According to Upbit operator Dunamu, the unauthorized withdrawals were detected quickly, prompting the exchange to freeze deposits and withdrawals and move remaining assets to cold storage. CEO Oh Kyung-seok reassured users that all losses will be covered in full using Upbit’s own reserves, stating: “We immediately identified the extent of the digital asset outflow… and will cover the entire amount with Upbit assets to ensure no damage to members.”
The exchange has since partnered with local law enforcement and blockchain security firms to track and freeze the stolen funds.
Impact on Solana Markets and Korean Traders
The hack triggered sharp disruptions in trading activity, particularly on Solana-based tokens, which began trading at notable premiums on Upbit. With arbitrage bots halted and deposits disabled, Korean prices temporarily drifted far above global averages.

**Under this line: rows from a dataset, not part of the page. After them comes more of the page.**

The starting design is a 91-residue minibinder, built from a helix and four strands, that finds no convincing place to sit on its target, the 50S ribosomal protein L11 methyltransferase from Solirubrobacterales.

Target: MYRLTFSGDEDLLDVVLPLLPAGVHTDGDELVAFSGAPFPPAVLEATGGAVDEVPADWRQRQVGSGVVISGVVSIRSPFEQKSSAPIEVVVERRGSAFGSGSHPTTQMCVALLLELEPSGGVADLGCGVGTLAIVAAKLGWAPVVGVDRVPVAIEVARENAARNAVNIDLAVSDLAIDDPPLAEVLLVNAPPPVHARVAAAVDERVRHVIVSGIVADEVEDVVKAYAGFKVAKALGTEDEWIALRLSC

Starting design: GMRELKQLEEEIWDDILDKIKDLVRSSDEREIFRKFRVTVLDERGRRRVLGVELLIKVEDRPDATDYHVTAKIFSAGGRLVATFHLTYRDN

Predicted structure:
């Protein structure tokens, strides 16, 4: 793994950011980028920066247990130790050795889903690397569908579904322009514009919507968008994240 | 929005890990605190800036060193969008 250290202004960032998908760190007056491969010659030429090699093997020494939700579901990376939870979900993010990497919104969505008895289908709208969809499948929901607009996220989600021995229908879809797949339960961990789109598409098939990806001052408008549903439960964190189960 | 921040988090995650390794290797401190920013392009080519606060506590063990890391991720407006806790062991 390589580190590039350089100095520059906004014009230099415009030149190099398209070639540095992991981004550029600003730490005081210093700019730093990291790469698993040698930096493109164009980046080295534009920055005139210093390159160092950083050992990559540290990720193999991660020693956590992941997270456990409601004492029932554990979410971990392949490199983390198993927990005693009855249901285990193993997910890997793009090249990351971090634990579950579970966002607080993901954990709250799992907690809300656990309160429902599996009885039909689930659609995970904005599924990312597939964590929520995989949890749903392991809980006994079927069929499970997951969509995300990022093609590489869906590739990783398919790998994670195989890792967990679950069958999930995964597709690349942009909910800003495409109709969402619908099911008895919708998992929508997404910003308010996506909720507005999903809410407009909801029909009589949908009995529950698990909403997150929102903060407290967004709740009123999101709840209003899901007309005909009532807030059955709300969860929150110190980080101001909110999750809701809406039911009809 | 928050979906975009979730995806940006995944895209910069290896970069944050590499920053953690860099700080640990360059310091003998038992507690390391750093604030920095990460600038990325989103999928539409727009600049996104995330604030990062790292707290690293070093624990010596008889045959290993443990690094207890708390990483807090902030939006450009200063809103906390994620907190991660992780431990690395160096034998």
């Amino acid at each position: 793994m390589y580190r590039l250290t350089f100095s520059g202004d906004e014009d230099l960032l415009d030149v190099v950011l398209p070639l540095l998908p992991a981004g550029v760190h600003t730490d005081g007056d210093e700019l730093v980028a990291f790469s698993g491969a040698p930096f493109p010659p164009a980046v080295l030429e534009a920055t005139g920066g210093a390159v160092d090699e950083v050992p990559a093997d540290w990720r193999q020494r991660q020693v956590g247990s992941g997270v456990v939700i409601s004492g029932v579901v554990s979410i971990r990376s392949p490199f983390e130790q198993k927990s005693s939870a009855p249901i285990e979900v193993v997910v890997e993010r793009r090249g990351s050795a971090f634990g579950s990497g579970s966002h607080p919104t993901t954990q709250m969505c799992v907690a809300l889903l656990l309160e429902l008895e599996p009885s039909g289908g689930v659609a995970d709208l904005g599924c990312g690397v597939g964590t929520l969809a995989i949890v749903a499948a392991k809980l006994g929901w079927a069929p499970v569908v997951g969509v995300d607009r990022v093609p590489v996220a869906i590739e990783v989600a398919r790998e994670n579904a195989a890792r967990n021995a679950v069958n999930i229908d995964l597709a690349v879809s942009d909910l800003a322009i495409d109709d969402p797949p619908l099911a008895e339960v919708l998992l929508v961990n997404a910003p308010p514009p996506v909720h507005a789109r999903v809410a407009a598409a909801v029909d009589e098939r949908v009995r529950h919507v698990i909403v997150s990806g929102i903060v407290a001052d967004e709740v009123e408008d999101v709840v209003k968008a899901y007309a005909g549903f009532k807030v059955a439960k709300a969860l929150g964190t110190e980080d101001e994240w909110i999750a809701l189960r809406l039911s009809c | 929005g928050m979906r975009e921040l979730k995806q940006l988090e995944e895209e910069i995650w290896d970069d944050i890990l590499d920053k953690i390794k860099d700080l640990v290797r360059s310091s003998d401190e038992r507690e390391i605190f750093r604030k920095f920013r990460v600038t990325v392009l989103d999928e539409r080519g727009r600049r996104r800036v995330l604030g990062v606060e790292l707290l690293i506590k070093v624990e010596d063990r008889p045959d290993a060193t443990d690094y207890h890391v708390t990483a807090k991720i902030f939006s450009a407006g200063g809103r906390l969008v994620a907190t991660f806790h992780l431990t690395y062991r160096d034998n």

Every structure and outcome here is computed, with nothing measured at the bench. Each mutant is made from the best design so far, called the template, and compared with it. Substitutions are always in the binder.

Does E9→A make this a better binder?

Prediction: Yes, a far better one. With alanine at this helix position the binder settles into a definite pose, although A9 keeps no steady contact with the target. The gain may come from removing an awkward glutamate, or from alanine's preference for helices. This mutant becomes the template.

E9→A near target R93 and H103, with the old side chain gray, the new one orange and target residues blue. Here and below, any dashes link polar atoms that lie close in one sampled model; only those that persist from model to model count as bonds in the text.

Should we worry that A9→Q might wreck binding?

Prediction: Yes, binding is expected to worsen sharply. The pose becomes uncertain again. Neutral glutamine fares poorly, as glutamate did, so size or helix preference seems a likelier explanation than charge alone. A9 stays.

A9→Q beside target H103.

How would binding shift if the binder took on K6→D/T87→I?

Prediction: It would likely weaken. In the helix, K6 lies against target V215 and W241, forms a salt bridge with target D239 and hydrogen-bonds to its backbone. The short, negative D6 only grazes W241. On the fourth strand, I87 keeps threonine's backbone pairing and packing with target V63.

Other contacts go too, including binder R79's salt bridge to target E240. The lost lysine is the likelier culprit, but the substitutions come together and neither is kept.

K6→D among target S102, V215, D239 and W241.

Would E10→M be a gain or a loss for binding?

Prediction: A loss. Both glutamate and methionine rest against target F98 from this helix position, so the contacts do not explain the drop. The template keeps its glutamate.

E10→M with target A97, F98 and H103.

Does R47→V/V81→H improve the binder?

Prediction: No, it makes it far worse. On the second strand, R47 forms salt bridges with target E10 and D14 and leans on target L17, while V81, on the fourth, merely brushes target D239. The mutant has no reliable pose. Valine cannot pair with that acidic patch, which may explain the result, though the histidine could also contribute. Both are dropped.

Market sentiment also weakened, with Solana and related ecosystem tokens experiencing immediate price declines internationally as traders reacted to news of the breach.
Historical Context and Outlook
This is not Upbit’s first major incident—the exchange was previously hacked in 2019, an attack later linked to North Korean state-backed groups. The recurrence has reignited debate about hot-wallet security standards in centralized exchanges.
In response, Upbit says it is accelerating system audits and reviewing infrastructure upgrades. Industry analysts expect the breach to influence upcoming security guidelines, exchange risk management frameworks, and wallet-segmentation standards in South Korea.